Dream Wedding/Hollywood Ending

What was billed on TV as “A Fairy Tale Wedding” turned out to be a horror show. What magazines called the “Dream Wedding” was actually a nightmare. However, considering that Britney Spears’ first marriage lasted just 55 hours, perhaps Kim K should be applauded for hanging in there so long (tongue planted firmly in cheek).

The “Hollywoodization” of marriage has not only affected those on Reality TV. It has also plagued real people who watch TV. It affects those who make $65 million per year and those who make $6.50 per hour. Far too many couples are choosing the “Hollywood ending” and opting for the easy way out instead of the hard work of making a marriage work.

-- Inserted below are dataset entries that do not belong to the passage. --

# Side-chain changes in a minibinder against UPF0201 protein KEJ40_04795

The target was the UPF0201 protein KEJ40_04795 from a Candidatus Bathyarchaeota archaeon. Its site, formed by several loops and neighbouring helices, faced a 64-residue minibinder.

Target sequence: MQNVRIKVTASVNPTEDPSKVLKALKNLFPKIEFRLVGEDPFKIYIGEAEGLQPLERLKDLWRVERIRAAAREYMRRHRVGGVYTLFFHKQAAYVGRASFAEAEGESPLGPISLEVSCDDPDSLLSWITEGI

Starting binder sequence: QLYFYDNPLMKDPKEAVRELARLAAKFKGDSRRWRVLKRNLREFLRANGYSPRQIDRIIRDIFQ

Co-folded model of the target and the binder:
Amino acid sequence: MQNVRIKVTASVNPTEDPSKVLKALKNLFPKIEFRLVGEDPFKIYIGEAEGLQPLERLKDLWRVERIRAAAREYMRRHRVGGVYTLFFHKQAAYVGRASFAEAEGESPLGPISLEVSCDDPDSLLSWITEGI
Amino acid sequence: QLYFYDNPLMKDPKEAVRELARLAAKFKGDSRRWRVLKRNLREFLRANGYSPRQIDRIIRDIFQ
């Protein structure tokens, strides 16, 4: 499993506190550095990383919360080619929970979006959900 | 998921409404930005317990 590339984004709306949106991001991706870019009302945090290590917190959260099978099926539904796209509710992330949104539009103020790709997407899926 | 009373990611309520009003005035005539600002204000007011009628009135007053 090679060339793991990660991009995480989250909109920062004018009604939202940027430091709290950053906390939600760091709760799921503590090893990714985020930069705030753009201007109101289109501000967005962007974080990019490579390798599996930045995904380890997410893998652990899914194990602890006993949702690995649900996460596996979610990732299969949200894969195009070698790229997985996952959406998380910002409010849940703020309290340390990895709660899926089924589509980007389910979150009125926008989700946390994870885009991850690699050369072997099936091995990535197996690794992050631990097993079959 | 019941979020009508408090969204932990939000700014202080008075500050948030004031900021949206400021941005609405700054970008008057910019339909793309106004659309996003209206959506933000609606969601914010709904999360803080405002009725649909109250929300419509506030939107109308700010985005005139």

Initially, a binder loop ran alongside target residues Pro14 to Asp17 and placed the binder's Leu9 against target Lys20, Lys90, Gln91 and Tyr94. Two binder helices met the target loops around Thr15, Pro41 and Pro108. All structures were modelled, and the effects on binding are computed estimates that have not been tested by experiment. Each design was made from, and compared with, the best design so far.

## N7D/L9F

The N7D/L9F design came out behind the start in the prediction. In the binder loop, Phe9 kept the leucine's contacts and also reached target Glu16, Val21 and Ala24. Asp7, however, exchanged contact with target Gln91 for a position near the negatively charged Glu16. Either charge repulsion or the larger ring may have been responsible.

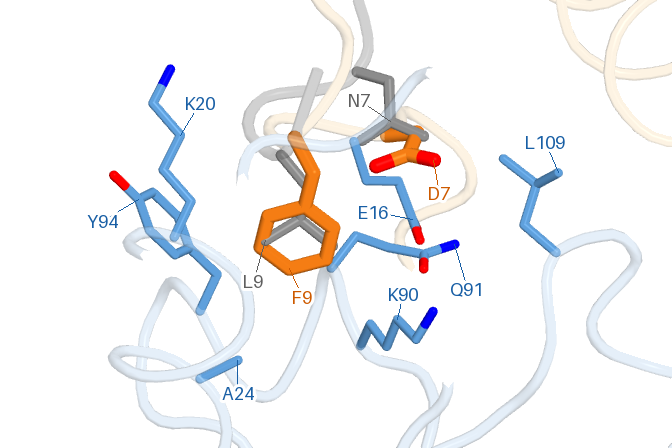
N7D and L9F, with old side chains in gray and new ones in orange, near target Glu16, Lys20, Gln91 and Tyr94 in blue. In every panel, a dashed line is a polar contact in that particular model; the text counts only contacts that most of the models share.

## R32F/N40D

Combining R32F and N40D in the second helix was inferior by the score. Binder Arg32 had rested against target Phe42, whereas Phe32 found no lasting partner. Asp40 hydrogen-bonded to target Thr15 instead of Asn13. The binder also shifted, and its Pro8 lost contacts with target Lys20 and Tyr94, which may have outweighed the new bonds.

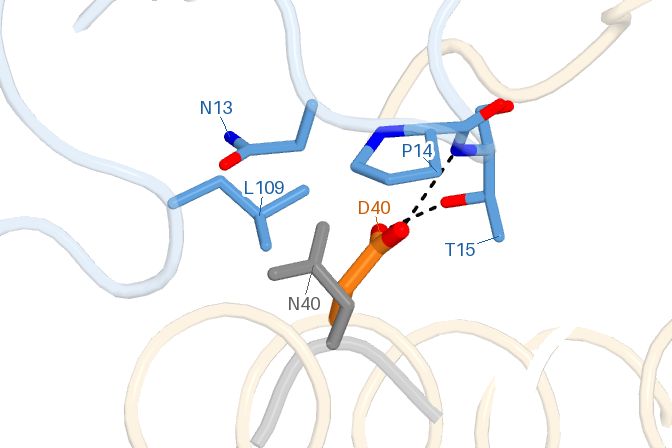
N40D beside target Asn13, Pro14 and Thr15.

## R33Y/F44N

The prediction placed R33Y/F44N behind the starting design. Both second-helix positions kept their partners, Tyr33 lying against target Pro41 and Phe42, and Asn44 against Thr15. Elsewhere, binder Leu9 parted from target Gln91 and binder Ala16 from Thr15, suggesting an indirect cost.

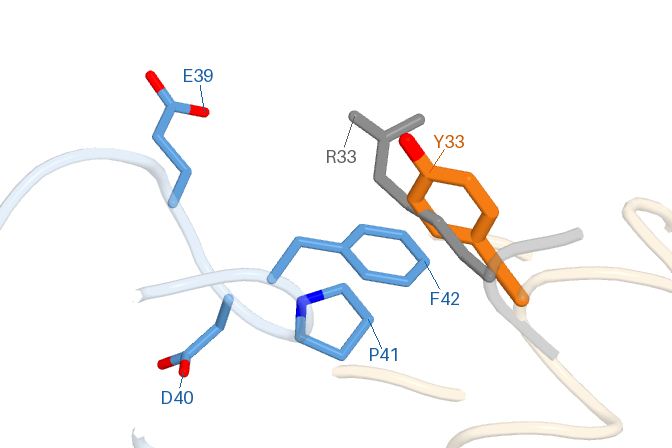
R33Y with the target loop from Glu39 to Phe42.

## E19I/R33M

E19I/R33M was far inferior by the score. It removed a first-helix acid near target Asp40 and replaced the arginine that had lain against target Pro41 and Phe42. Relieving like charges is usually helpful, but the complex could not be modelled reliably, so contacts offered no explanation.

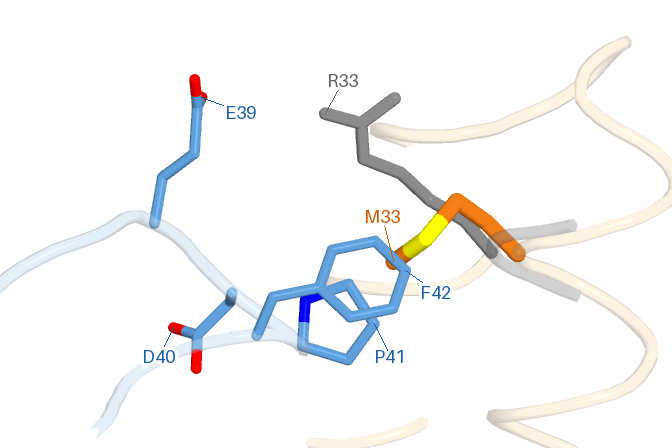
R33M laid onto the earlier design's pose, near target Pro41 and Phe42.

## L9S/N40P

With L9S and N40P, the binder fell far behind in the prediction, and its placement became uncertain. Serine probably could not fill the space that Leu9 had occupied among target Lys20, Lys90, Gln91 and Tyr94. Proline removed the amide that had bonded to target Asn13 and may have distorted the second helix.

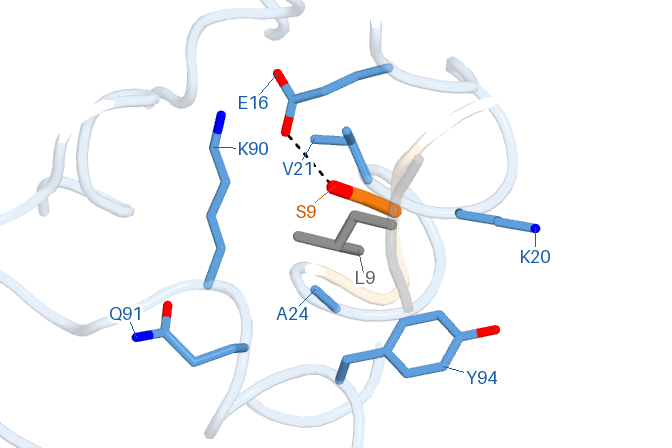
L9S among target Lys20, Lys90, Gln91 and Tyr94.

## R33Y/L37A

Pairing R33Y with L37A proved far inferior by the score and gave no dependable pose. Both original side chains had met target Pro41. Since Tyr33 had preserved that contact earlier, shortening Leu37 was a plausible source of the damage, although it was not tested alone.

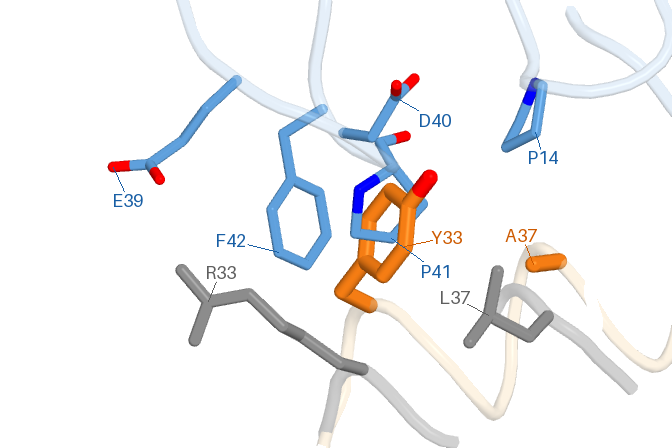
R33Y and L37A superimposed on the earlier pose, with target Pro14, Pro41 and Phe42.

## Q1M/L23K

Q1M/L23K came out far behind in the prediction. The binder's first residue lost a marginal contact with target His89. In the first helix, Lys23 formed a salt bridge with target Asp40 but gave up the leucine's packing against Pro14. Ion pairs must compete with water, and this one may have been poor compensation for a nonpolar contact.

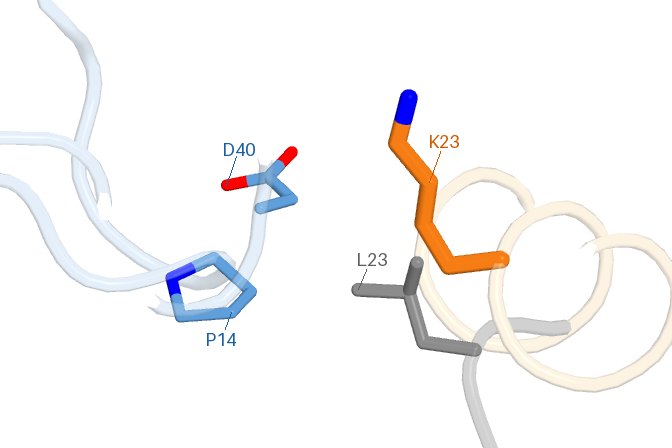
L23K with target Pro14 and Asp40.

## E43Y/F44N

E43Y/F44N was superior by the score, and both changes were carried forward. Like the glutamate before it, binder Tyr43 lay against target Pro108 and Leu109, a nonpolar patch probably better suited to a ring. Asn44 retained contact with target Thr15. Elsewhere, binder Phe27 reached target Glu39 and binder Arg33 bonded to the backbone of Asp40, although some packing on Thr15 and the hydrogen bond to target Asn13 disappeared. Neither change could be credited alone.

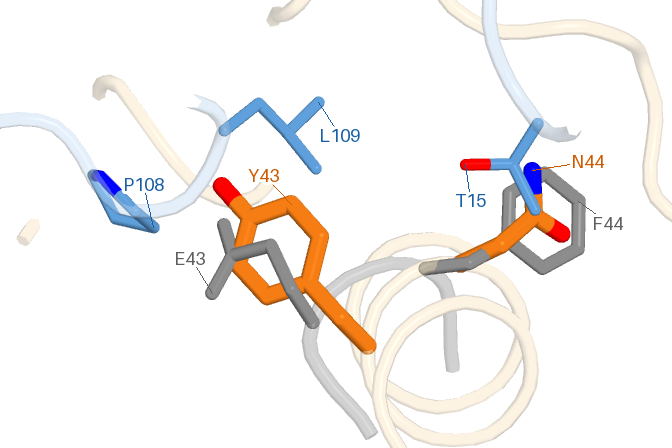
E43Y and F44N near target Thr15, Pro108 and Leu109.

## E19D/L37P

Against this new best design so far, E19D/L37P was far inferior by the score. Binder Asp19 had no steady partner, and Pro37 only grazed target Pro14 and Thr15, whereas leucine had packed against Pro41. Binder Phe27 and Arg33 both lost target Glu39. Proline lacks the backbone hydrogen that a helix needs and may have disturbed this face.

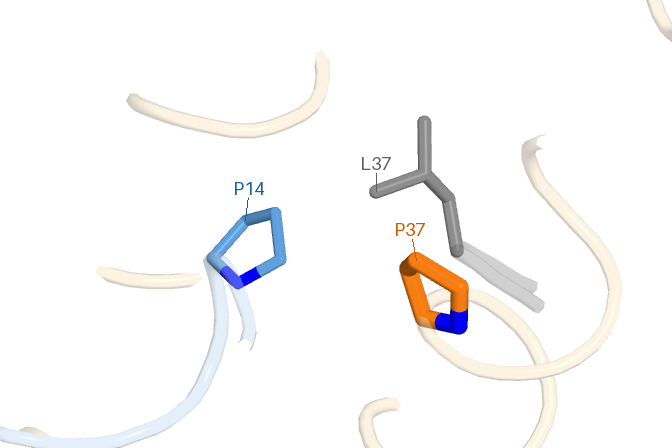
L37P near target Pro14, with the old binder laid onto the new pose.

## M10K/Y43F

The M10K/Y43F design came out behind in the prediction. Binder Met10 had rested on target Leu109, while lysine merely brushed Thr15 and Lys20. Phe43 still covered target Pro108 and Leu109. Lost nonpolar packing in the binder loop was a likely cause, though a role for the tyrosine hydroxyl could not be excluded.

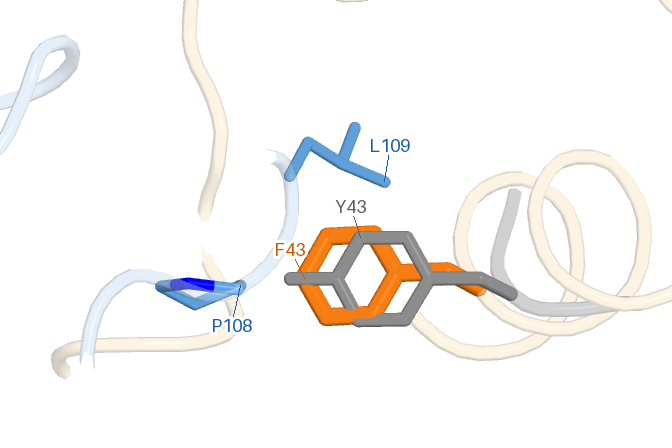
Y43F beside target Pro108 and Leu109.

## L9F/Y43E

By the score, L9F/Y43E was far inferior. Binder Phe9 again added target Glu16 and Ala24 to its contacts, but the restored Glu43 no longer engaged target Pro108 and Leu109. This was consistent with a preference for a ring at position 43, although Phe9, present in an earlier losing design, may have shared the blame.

For many, “Til death do us part” has become a HOLLOW SENTENCE instead of a HOLY STATEMENT. Marriage involves SACRIFICE – that’s why the ceremony is performed at the ALTAR. It is the place where two individuals go to die…and be reborn as ONE. When there is no sacrifice, it is the marriage that is destined to die.

Far too often, marriages end in divorce because people enter into the marriage with unrealistic (or worse) un-communicated expectations. One of the reasons news outlets reported that caused the Kardashian-Humphries split was that they could not agree on where to live. He wanted to live in Minnesota, and she preferred living in California. Quite honestly, this (and a lot of other things) should have been discussed and decided long before anyone bought a 20-carat diamond ring.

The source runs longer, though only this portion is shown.